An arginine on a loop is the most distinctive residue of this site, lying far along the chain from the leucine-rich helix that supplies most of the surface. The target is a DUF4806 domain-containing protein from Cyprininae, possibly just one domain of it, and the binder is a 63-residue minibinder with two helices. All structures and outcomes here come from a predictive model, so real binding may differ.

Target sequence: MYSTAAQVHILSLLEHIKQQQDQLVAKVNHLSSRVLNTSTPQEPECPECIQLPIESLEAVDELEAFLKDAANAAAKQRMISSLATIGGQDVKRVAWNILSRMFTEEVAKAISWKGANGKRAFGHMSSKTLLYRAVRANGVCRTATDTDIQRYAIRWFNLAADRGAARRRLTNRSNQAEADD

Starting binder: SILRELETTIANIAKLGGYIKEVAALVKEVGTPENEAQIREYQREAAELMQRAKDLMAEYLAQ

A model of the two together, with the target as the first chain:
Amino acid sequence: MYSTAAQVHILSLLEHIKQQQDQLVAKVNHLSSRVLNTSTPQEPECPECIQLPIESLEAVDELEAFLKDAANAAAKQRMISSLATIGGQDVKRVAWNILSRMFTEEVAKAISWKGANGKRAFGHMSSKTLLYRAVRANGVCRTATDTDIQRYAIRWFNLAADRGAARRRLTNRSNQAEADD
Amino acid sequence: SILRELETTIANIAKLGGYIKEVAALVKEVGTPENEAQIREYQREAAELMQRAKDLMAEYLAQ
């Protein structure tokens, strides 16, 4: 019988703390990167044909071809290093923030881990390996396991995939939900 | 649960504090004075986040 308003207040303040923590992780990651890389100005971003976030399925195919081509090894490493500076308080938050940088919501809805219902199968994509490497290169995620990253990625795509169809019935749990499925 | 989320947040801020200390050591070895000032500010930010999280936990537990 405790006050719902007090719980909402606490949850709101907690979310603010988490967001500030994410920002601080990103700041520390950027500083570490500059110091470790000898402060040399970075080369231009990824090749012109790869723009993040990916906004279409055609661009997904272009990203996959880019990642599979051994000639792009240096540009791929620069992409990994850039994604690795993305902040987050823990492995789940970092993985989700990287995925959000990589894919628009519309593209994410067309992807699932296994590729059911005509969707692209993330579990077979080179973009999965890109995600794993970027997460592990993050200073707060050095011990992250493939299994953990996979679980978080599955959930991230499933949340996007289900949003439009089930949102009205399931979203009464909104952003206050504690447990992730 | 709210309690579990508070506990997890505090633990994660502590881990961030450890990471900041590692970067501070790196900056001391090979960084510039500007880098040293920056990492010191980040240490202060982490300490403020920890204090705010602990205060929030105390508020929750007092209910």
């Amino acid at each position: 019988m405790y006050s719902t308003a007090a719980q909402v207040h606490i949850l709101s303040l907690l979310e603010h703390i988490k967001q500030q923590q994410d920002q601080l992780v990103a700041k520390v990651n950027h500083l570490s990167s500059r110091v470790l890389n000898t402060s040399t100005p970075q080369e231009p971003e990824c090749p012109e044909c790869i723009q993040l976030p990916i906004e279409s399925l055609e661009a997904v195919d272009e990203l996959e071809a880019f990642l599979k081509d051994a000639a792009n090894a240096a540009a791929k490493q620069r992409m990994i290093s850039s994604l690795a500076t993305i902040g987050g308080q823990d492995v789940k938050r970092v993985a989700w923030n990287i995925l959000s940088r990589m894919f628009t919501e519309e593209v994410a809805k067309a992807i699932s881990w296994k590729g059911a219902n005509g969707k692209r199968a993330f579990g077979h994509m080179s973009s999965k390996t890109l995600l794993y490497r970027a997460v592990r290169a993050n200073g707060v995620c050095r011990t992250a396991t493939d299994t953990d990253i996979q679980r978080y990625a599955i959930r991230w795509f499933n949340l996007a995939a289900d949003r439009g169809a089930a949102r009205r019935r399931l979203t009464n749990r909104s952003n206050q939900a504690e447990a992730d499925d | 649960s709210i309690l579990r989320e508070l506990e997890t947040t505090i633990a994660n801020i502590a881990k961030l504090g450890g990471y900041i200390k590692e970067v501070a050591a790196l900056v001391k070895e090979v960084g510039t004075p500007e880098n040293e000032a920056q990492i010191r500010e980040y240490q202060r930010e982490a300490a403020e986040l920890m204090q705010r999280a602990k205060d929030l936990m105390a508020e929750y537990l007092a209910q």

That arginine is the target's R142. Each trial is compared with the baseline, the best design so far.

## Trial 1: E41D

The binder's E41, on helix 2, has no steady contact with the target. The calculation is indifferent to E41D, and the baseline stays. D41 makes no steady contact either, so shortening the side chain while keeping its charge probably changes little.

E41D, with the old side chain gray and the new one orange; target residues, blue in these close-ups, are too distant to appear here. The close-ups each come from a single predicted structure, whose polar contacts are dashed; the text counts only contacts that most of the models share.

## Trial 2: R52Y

----

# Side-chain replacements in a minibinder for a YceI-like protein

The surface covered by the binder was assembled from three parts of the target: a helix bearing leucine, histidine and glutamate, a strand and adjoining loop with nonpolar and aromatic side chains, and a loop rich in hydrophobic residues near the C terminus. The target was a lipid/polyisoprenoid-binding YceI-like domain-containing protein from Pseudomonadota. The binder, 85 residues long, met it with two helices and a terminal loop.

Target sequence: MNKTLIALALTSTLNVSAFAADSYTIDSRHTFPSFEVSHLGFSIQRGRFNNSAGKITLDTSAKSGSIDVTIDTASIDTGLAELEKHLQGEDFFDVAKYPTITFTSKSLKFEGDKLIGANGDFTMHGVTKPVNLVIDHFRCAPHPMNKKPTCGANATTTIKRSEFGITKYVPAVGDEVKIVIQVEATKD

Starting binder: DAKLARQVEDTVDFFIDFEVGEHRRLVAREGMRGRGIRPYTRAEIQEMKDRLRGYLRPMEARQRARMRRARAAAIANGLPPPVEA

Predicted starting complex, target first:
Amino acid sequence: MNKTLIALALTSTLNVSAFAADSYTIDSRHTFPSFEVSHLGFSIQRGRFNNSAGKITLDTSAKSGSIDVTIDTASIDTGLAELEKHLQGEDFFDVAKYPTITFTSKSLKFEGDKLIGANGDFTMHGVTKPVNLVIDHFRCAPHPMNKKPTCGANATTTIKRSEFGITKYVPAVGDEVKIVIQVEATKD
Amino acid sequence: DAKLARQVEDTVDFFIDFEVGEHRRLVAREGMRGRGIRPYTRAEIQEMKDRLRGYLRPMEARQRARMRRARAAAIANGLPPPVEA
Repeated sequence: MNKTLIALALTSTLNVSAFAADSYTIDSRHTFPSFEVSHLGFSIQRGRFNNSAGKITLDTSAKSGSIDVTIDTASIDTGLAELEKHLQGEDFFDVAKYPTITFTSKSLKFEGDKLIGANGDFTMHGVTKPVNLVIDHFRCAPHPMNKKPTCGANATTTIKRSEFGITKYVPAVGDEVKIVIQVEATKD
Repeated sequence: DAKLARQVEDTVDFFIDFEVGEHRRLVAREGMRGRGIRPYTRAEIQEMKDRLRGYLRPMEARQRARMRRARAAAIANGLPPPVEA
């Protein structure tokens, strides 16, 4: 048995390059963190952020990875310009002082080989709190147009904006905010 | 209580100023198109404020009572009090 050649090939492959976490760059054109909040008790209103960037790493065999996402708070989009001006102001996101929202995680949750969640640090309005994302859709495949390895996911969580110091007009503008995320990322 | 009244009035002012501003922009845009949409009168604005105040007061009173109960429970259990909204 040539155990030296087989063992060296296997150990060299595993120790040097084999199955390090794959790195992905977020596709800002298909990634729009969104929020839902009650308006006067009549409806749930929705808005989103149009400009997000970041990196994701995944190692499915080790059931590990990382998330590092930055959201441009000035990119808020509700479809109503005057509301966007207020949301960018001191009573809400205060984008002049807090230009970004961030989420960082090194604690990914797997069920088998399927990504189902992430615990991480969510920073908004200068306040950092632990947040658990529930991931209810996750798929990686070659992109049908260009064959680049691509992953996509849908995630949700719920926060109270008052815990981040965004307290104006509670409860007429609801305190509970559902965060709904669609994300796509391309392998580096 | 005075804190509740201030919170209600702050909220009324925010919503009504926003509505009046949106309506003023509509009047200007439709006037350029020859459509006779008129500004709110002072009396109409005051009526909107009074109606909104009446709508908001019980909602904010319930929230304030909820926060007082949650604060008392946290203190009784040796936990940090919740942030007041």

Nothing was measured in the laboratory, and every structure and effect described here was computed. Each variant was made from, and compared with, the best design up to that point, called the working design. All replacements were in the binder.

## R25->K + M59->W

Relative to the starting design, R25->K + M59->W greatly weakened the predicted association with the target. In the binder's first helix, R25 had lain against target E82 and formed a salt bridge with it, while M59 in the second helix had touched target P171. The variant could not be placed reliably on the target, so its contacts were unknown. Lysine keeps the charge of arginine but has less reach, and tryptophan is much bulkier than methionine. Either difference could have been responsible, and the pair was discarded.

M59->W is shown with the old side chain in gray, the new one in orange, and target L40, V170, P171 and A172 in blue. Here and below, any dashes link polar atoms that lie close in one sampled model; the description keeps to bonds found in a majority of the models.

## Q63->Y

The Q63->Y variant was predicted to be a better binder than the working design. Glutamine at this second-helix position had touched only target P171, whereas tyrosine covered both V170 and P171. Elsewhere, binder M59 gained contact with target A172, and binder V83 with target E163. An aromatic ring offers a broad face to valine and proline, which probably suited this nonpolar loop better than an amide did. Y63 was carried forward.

----

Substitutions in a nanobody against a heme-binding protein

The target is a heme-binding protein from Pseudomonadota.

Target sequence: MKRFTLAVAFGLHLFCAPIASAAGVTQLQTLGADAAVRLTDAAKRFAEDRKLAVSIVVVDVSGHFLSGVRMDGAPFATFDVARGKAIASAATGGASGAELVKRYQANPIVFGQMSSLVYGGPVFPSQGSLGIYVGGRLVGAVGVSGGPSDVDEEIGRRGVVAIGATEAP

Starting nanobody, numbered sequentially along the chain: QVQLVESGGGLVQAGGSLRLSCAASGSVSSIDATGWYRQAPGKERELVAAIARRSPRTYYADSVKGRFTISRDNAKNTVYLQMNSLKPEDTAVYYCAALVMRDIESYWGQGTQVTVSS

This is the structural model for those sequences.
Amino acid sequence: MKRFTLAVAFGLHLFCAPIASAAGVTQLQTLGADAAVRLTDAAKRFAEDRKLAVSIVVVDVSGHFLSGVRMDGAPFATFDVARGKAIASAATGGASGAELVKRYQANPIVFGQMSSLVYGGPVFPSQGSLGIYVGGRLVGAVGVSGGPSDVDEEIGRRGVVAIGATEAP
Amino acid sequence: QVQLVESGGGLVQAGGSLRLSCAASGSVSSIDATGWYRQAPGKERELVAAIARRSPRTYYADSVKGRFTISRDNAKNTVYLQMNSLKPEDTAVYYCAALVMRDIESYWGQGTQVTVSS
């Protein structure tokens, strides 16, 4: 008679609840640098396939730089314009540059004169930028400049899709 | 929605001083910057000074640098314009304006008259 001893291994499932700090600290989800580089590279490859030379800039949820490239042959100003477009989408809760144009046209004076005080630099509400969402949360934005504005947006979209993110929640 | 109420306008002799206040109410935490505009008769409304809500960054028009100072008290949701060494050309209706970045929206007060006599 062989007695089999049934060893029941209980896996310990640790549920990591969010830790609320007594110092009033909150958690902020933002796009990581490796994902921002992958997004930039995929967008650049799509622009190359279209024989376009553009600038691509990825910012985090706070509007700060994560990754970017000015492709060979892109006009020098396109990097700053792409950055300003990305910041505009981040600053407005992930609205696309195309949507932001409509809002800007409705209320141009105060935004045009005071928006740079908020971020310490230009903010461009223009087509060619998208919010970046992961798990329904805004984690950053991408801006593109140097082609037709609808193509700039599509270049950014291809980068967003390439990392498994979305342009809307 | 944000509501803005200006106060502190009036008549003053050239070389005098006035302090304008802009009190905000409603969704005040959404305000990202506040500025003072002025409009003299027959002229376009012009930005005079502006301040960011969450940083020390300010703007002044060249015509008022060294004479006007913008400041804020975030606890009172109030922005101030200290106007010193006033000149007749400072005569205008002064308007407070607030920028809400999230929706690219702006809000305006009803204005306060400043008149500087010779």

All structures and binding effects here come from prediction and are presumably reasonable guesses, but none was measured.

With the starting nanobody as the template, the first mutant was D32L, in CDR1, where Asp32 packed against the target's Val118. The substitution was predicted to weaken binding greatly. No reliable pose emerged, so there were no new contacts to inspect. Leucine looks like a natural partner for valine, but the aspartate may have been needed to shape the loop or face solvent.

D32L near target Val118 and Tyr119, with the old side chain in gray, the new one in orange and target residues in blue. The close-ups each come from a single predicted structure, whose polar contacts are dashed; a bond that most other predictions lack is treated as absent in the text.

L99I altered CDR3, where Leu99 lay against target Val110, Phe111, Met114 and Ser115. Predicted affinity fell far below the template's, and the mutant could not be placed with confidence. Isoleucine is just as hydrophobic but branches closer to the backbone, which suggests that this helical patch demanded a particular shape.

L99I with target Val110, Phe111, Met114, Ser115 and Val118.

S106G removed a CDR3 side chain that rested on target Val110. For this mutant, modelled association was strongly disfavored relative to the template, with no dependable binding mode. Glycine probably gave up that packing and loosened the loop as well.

----

Word for word, restate the lines of the data above that fall between the line holding "D32L near target" and the line holding "S106G removed a", inclusive, and no other lines.

D32L near target Val118 and Tyr119, with the old side chain in gray, the new one in orange and target residues in blue. The close-ups each come from a single predicted structure, whose polar contacts are dashed; a bond that most other predictions lack is treated as absent in the text.

L99I altered CDR3, where Leu99 lay against target Val110, Phe111, Met114 and Ser115. Predicted affinity fell far below the template's, and the mutant could not be placed with confidence. Isoleucine is just as hydrophobic but branches closer to the backbone, which suggests that this helical patch demanded a particular shape.

L99I with target Val110, Phe111, Met114, Ser115 and Val118.

S106G removed a CDR3 side chain that rested on target Val110. For this mutant, modelled association was strongly disfavored relative to the template, with no dependable binding mode. Glycine probably gave up that packing and loosened the loop as well.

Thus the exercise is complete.